Trying to grasp the essence of Kosovo

(By Max Jilderda)

What is Kosovo? A question I have heard many times the last week when trying to explain what I did during my intensive period in June. The inability to explain what I did for ten days to my family and friends was very frustrating. Not because they were unable to comprehend what I did, but because I was not able to tell what I had seen and experienced. The complexity of Kosovo was even too big for me to comprehend, let alone to explain to others.
This annoyed me.

This led to me going back to our trip in my mind, thinking of all the great, emotional, frustrating, boring, tiring and inspiring memories that together formed my impression of Kosovo.

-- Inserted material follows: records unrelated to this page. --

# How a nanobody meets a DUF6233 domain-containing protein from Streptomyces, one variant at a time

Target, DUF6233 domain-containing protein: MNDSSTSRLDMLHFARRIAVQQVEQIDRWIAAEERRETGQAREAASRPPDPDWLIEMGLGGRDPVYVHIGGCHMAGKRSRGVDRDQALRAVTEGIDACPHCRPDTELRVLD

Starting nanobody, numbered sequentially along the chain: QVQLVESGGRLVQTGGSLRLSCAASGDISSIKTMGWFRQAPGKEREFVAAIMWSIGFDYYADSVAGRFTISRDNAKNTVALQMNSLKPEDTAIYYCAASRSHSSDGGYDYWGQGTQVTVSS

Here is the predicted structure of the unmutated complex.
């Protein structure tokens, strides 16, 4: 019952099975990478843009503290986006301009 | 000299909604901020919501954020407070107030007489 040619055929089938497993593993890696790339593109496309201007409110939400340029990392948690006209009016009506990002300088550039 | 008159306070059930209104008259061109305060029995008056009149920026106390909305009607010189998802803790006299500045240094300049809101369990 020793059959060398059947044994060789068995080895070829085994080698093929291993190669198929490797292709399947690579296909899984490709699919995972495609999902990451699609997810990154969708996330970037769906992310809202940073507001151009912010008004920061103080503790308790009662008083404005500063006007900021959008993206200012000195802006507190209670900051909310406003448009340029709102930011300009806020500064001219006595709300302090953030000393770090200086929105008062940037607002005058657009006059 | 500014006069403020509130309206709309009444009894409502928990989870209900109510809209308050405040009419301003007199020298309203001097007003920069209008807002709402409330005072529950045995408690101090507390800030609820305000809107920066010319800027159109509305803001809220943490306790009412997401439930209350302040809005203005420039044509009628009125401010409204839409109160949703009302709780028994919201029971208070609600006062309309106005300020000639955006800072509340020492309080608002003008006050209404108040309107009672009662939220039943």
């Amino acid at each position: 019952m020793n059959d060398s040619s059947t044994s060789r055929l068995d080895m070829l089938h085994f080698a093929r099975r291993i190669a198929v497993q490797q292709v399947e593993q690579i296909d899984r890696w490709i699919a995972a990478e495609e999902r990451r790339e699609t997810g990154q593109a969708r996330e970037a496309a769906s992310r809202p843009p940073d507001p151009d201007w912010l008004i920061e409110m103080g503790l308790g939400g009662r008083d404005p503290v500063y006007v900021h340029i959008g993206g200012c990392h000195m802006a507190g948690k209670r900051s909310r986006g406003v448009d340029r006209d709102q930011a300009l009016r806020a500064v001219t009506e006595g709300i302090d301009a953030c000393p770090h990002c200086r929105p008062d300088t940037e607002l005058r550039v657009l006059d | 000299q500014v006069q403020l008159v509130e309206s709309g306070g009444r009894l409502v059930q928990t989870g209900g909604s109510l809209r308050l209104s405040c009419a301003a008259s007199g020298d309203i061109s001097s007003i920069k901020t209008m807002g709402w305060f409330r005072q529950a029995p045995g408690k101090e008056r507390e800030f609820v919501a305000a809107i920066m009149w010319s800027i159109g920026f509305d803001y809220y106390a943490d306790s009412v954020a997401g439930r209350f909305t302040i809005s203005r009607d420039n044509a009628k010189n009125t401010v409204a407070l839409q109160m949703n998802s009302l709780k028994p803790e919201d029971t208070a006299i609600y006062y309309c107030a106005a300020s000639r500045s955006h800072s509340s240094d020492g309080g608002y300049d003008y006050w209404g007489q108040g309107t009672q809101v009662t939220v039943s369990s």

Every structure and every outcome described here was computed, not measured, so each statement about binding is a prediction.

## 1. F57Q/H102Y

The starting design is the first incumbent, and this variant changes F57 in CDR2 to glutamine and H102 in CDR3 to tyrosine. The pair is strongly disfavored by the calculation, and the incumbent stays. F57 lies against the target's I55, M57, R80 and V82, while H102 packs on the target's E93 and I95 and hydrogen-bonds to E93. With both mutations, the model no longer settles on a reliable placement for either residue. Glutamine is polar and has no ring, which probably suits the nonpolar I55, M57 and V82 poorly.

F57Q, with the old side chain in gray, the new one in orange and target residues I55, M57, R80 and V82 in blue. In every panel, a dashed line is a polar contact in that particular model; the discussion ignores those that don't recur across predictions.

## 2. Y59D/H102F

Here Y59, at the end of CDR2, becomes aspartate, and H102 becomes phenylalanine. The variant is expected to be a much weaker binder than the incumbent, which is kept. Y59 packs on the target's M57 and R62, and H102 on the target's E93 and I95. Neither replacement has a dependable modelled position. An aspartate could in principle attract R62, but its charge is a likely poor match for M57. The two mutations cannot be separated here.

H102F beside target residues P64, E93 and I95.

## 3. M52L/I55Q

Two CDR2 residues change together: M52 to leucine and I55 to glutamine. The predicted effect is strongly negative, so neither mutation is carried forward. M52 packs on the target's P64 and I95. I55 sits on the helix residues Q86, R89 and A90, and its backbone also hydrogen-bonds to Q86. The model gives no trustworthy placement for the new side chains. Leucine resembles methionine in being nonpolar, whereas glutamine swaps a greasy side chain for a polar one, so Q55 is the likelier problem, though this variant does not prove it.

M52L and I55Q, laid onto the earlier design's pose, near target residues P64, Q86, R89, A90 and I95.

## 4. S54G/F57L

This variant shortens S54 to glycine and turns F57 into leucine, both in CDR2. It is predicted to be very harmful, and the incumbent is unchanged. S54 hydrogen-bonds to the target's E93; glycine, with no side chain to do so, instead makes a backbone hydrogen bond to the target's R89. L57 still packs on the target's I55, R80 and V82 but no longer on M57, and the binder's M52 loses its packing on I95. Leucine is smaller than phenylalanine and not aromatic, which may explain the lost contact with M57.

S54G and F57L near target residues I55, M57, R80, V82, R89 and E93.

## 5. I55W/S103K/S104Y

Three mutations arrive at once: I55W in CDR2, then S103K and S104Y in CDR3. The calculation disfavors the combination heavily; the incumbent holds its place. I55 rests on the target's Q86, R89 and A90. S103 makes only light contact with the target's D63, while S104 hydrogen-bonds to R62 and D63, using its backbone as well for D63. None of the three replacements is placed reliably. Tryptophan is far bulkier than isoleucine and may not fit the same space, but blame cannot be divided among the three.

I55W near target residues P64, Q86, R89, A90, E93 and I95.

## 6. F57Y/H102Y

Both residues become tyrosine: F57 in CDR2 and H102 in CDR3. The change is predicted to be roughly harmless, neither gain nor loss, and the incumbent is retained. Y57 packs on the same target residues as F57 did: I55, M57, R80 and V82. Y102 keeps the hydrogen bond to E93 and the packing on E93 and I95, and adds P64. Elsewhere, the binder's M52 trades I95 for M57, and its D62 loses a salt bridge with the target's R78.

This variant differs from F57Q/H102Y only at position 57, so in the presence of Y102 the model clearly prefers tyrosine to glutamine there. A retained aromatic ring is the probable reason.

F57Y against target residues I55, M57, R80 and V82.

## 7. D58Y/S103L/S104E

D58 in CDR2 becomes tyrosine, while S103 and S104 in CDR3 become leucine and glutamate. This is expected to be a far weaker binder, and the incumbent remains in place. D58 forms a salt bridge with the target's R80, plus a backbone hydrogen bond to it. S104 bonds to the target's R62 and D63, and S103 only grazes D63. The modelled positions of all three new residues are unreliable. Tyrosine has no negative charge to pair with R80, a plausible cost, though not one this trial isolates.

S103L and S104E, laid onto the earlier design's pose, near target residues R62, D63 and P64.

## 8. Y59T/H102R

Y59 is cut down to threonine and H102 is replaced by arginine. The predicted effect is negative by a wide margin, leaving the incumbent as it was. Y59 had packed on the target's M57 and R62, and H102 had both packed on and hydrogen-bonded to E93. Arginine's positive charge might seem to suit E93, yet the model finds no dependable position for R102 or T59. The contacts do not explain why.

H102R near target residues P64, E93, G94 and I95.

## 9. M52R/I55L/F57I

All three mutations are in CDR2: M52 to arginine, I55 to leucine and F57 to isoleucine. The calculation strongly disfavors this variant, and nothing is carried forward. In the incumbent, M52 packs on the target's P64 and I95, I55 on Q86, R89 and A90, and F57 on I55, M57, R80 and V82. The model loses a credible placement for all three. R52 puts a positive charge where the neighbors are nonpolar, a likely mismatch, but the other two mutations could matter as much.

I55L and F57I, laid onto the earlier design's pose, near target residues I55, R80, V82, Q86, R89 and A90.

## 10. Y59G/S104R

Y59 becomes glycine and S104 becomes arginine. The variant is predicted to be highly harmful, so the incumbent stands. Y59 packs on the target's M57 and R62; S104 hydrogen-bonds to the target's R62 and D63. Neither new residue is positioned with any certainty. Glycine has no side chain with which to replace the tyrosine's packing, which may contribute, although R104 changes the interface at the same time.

I realized that I would never be able to give an objective overview of Kosovo, nor did I want to. I just want to be able to explain what the trip to Kosovo meant to me and how it affected me. I thought that my project would help me with this by mapping the different truths present in all the organizations that we visited, but it only helped to some extent. I know have a clear way to explain the differences present in the visited organizations, something which is really important and also causes a lot of frustration, but Kosovo was more than that.
Already in class we asked ourselves ‘Why do we care and what changed this’, and the reoccurring answer was the relationship we’ve build individually, but also as a group, with the people we met in Kosovo. Being personally interested in the wellbeing of those people that have been present throughout our trip in Kosovo, and wanting positive change for the country because it would benefit them. Bardha, Enver and their families have made us feel at home in a country we had never visited before, but also the students in Kosovo that wanted to show us the good aspects of Kosovo, by taking us to fancy bars and cool clubs. Even people we did not knew through our visits came up to us and were very kind and open, with their sole motivation being to leave a positive impression behind so that we would take this back and spread the word about how nice Kosovo and its people actually are.
We have become the ambassador of Kosovo, because of these relationships. Because we care what happens to these people. Although we have also seen and experienced the problems present in Kosovo’s society, such as poverty, unemployment and corruption, we have also met a lot of people striving to change this and this offers hope. I am not sure whether I will be able to tell to people what Kosovo meant and means to me, but I don’t think it is something I will be able to put into words for a long time, but this is okay, because it has changed me as a person and my personal view and I am really grateful for this.